▸ Task requirements
Copy nothing from the entries below except the lines from the one containing "Interviewer: The target" through the one containing "Predicted starting complex, target", and copy those exactly.

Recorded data
▼

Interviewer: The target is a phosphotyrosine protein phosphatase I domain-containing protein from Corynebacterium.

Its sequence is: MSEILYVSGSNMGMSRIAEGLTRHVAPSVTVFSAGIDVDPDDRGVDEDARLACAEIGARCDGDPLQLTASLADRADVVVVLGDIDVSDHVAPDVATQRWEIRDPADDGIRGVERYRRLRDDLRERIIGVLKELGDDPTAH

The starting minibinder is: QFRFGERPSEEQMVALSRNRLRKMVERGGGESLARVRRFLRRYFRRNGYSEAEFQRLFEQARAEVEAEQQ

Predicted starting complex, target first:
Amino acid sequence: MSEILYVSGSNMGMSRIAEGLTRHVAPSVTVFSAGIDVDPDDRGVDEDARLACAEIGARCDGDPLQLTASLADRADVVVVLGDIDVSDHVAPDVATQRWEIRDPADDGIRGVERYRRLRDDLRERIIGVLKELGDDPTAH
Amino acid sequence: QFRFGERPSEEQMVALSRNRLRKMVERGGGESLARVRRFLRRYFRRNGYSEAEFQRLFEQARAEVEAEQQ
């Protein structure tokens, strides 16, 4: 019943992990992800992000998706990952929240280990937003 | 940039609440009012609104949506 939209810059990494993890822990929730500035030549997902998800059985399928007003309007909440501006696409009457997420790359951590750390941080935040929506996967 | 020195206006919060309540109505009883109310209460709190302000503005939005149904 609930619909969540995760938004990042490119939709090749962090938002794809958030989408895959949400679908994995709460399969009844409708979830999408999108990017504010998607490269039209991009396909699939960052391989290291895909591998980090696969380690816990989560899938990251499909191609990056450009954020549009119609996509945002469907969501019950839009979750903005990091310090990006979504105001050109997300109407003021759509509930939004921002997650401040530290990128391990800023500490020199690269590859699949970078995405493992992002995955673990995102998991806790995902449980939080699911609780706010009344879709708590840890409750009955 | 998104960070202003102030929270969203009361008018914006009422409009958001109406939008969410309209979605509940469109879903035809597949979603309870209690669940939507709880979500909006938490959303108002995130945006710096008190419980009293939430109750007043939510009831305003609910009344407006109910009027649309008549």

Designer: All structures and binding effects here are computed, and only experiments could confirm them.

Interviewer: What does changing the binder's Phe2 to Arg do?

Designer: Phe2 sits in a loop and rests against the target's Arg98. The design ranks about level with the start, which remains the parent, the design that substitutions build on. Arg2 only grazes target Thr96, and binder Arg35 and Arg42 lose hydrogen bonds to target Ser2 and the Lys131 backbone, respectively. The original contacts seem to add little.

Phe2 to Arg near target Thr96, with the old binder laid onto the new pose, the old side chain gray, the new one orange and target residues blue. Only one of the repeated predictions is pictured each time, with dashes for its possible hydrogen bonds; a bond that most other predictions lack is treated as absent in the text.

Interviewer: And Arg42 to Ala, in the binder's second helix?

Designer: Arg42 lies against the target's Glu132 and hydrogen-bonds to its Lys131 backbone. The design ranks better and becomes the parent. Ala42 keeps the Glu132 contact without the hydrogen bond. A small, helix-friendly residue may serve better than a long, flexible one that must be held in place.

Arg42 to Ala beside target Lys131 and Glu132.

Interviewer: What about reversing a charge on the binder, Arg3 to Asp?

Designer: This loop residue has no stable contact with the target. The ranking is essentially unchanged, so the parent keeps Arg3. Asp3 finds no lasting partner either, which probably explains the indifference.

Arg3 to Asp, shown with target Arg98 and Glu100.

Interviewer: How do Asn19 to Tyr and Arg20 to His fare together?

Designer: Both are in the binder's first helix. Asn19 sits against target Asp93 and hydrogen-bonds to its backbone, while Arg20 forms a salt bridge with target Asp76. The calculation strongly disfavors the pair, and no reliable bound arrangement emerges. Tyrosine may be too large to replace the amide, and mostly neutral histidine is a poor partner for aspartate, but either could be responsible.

▲
▼

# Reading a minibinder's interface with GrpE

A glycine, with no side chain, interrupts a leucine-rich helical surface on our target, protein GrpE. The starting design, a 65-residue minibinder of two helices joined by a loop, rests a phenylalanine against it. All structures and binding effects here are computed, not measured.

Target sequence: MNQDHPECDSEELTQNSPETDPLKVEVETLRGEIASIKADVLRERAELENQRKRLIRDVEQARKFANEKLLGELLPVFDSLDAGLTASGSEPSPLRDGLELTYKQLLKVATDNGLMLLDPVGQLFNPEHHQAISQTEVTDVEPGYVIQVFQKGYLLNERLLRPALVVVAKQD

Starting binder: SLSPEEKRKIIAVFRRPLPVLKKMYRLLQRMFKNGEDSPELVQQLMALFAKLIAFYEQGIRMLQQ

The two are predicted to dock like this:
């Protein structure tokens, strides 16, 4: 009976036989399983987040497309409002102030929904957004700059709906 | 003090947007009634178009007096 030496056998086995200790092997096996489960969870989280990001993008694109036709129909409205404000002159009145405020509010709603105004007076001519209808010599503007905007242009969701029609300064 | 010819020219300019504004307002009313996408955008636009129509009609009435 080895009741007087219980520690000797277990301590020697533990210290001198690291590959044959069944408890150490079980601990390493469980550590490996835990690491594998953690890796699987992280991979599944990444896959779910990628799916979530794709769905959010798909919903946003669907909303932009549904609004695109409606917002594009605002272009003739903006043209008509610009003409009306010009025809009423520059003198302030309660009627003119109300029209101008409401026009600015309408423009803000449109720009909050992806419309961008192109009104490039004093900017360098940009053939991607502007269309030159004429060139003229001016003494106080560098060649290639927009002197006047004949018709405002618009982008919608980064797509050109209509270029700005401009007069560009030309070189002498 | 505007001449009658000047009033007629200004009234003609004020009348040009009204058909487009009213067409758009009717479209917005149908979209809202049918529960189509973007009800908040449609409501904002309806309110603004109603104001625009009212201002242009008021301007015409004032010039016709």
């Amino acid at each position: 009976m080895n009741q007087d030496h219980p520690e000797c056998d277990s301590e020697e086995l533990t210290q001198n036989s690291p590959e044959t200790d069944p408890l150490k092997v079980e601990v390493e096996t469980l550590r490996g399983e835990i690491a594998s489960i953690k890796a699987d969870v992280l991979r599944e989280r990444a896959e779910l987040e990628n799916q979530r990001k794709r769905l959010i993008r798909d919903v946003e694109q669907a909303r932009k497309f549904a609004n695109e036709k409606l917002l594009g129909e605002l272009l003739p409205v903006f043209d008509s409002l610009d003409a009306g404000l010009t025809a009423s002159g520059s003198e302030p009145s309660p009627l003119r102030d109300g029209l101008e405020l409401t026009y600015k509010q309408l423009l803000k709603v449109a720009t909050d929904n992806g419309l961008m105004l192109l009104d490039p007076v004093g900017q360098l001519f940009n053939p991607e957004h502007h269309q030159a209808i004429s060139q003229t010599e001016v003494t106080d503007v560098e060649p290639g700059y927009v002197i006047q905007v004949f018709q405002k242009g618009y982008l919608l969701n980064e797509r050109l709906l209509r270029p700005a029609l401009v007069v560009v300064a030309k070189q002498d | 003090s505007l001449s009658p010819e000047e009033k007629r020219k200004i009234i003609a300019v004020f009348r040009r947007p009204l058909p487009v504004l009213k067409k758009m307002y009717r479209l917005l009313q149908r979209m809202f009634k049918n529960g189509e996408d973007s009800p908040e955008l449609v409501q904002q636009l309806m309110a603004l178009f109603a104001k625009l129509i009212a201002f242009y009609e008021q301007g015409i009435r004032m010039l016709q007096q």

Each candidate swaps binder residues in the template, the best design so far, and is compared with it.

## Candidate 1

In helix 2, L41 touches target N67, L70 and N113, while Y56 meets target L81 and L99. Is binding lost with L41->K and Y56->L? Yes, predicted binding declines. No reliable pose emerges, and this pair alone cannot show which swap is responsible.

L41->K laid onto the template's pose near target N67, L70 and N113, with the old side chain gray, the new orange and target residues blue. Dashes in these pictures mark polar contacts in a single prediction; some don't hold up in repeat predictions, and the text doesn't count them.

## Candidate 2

▲
▼

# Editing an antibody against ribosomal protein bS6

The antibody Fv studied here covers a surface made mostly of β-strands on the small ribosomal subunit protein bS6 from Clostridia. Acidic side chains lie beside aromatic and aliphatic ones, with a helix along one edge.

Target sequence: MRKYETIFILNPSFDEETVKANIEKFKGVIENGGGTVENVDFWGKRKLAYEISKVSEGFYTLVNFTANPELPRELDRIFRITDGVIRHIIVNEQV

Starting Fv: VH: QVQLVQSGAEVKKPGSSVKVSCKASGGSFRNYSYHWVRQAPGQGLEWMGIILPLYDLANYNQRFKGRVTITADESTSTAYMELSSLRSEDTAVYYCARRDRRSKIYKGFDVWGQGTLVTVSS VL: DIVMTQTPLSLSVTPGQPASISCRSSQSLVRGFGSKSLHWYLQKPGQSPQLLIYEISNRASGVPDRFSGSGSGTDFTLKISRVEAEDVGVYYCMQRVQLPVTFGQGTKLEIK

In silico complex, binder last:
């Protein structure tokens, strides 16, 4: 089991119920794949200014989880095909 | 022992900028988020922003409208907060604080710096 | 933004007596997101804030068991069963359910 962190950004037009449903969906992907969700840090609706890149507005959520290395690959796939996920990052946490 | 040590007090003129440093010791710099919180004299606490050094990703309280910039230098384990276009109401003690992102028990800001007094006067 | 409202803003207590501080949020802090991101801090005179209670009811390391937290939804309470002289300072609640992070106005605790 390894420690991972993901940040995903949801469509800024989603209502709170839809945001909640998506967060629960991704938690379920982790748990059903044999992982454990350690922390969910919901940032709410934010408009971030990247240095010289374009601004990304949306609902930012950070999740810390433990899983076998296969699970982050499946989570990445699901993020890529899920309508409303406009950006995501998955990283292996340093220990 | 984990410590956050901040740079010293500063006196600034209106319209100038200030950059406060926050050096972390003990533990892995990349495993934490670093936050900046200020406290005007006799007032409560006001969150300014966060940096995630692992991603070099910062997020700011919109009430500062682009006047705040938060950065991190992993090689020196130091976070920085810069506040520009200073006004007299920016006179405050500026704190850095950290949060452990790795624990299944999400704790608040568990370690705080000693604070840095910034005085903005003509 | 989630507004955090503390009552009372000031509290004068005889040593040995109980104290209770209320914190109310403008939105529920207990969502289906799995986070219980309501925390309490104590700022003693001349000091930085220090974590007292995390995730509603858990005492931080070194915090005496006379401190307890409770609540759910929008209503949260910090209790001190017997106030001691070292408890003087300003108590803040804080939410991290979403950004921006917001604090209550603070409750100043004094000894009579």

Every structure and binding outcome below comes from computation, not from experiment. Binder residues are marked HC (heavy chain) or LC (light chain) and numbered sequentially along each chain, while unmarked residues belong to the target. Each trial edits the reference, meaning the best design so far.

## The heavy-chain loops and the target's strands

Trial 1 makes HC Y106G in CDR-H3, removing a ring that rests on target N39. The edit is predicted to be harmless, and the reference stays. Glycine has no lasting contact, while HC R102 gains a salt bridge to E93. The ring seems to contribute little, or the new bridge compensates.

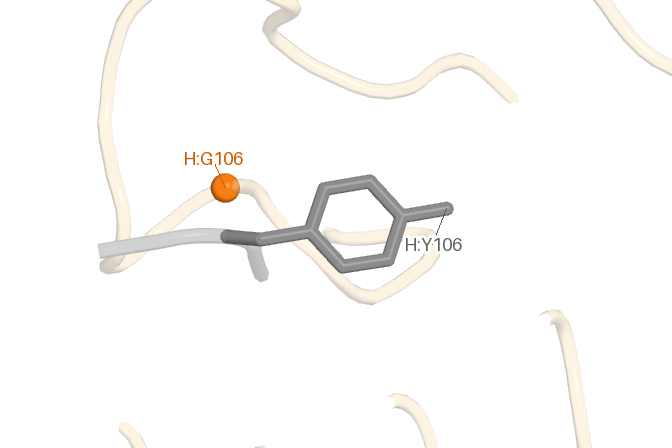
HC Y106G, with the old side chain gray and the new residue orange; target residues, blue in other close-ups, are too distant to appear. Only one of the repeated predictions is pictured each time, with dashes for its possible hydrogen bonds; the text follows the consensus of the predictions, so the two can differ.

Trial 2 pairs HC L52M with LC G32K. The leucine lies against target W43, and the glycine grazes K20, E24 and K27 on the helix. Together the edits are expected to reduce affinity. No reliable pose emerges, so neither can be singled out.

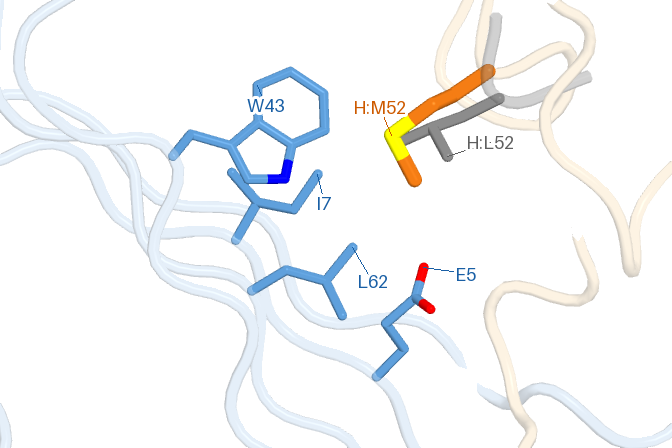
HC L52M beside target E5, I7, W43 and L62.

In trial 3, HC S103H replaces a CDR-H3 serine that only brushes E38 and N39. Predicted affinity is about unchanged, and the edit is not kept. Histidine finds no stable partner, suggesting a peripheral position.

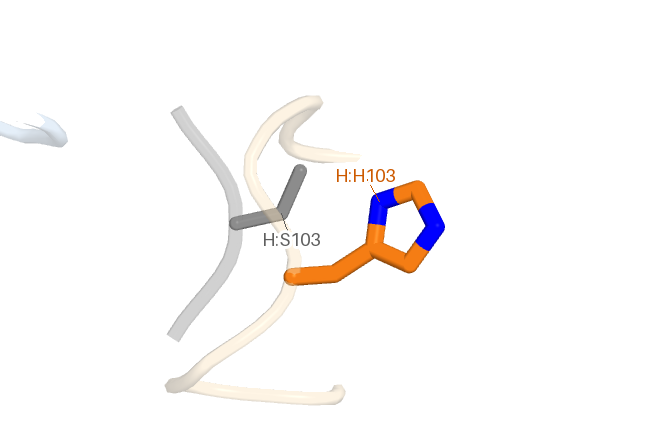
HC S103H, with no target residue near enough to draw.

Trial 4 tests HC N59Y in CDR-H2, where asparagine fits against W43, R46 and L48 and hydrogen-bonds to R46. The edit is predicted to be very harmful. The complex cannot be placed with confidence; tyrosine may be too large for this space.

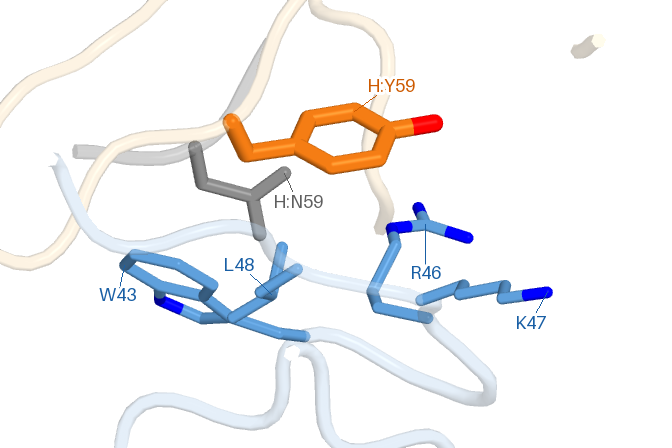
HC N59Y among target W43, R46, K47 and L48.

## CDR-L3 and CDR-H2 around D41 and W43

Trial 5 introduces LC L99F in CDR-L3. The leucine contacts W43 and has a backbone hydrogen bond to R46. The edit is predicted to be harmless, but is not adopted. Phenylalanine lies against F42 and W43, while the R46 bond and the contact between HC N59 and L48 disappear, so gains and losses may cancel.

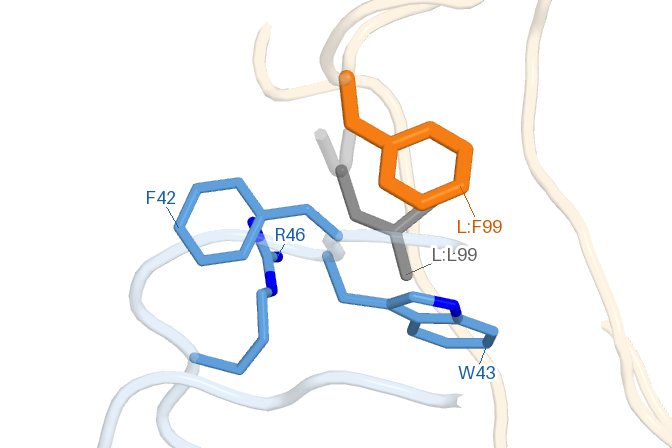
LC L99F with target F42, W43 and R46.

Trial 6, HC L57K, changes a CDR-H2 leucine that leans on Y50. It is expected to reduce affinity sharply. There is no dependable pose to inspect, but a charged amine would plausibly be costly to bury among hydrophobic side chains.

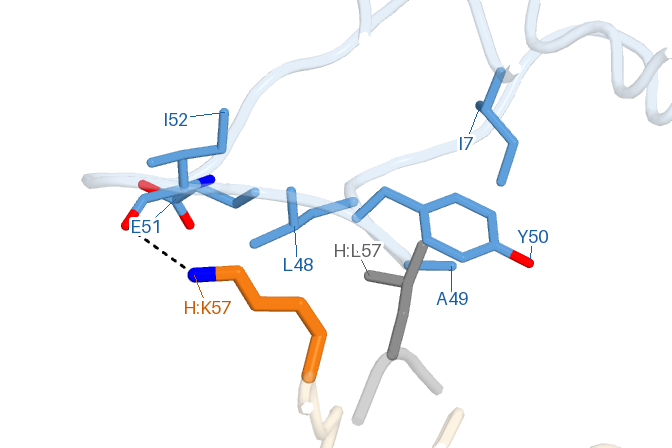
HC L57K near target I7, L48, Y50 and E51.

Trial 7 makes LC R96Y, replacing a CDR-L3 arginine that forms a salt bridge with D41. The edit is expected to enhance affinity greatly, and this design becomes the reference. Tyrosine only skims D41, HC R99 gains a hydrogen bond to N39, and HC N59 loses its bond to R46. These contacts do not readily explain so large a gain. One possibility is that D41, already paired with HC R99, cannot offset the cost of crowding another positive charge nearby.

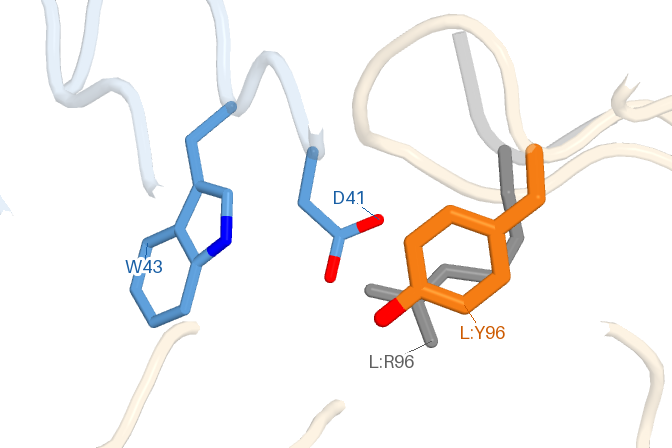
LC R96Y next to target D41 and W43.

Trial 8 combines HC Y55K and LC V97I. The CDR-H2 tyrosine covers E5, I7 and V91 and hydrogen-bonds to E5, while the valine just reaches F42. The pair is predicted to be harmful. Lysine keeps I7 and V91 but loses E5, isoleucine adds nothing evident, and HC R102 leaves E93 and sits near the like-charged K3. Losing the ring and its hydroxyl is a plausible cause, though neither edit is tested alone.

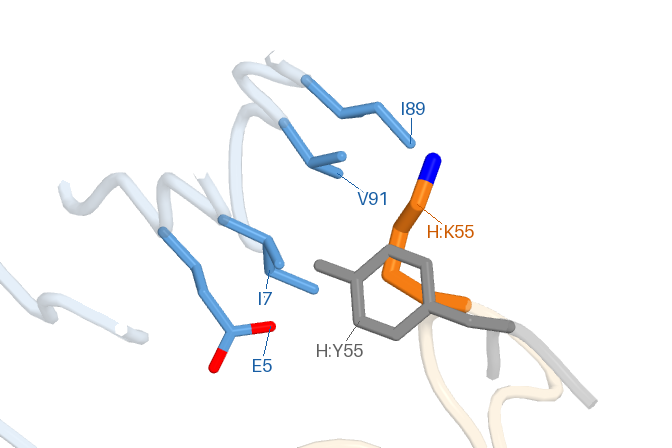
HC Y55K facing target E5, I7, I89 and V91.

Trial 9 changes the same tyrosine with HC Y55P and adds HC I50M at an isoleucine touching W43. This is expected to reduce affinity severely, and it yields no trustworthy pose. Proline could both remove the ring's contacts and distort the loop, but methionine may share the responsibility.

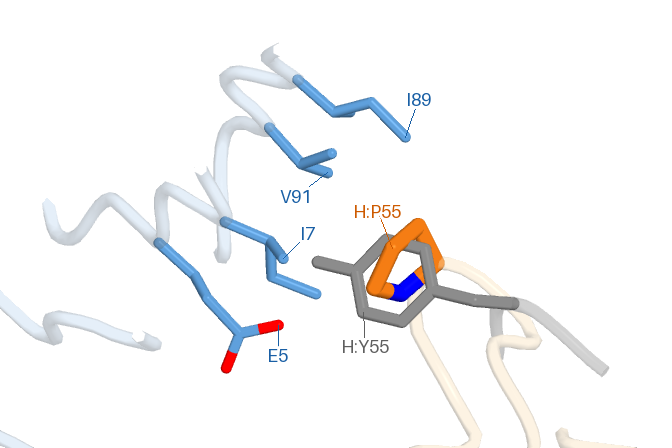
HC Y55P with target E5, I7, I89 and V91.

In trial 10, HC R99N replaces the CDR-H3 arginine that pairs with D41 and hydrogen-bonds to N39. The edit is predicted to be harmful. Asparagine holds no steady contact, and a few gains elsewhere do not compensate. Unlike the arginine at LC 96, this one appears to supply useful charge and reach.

▲

▸ Task output
Interviewer: The target is a phosphotyrosine protein phosphatase I domain-containing protein from Corynebacterium.

Its sequence is: MSEILYVSGSNMGMSRIAEGLTRHVAPSVTVFSAGIDVDPDDRGVDEDARLACAEIGARCDGDPLQLTASLADRADVVVVLGDIDVSDHVAPDVATQRWEIRDPADDGIRGVERYRRLRDDLRERIIGVLKELGDDPTAH

The starting minibinder is: QFRFGERPSEEQMVALSRNRLRKMVERGGGESLARVRRFLRRYFRRNGYSEAEFQRLFEQARAEVEAEQQ

Predicted starting complex, target first:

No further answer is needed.